一方で電子化の意向がない企業には特に関係のない話ですので、法改正によるメリットもデメリットもありません。
問題は②電子取引の電子データ保存の義務化。
ネットやメールなどでやり取りしたビジネス文書の類は、
「一定のルールに従いデータとして保存する義務」
が出てきたという点。こちらは任意ではなく義務。つまり、
会社としてやらざるを得ないことが出てきたという事です。
(3)対応が必要な時期について
改正電帳法は、2022年(令和4年)1月以降から施行が始まっています。
しかし、企業の準備が進んでいないことを鑑み、2023年12月末まで猶予期間が設定されています。
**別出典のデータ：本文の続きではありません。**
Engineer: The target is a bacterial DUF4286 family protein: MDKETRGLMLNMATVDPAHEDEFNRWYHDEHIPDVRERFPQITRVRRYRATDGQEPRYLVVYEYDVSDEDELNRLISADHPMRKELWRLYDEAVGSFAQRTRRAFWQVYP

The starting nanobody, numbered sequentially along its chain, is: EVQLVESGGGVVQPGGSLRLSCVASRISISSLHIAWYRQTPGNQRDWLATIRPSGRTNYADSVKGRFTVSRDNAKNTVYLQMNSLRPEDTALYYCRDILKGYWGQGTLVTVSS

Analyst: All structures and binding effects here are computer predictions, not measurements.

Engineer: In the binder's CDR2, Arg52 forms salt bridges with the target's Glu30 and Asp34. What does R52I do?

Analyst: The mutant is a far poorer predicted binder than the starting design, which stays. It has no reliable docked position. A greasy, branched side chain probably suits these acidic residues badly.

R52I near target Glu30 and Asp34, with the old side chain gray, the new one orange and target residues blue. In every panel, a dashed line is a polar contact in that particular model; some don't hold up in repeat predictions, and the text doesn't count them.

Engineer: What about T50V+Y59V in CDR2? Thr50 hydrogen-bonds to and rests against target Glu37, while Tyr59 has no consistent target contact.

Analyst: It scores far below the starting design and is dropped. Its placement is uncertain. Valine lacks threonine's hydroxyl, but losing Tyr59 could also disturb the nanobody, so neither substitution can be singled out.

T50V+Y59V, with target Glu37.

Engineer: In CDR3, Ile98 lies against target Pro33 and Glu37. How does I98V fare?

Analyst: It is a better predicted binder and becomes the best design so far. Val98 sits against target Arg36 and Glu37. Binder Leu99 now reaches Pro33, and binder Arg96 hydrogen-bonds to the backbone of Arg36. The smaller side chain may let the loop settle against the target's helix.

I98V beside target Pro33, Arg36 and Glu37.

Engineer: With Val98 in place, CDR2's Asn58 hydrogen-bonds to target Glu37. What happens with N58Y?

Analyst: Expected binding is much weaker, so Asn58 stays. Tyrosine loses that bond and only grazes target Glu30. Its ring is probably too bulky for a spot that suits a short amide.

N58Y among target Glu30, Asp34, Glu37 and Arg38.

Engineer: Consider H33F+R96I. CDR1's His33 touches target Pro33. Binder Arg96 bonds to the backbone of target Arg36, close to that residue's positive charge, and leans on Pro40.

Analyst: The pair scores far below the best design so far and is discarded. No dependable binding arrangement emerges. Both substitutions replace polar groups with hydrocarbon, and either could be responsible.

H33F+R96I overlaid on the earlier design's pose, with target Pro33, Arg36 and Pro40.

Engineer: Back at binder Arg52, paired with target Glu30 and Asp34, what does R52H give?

つまり現時点(2023年2月時点)ではまだ対応は不要です。
しかしその猶予期間も本年末で終わります。来年2014年1月からは、このルールの義務化がスタートしますので、準備が必要となるのでご注意下さい。
※最近、ネットなどで「改正電帳法」についてのコンテンツをよく見かけるのはこのためです。
2.改正電帳法:やらなくてもいいこと(任意)
さて、ここからいよいよ「改正電帳法」対応について詳しく解説をしていきます。
結論から申し上げれば、電帳法の説明で使われる上の図の中の、
①、②は任意、③は必須となります。
この項ではまず任意での対応となる
①電子帳簿等保存と
②スキャナ保存
について説明します。
①電子帳簿等保存
≪結論≫
任意。特段やることはない。
まずは、①。これは既に1.(2)①で既にお話しておりますので、サラッと。
≪既に施行されていること≫
「紙ベース」での保存が義務とされた会計関連の帳簿書類等について、一定の条件を満たせば電子データでの保存が可能になった。
≪今回の法改正で変わること≫
電子保存を行う際に必要であった税務署への事前届出が不要となった。
これだけです。
電子化を行う場合には、届出の手間が減るため大きなメリットですが、従来のまま印刷物で管理する場合には関係ありません。スルーして大丈夫です。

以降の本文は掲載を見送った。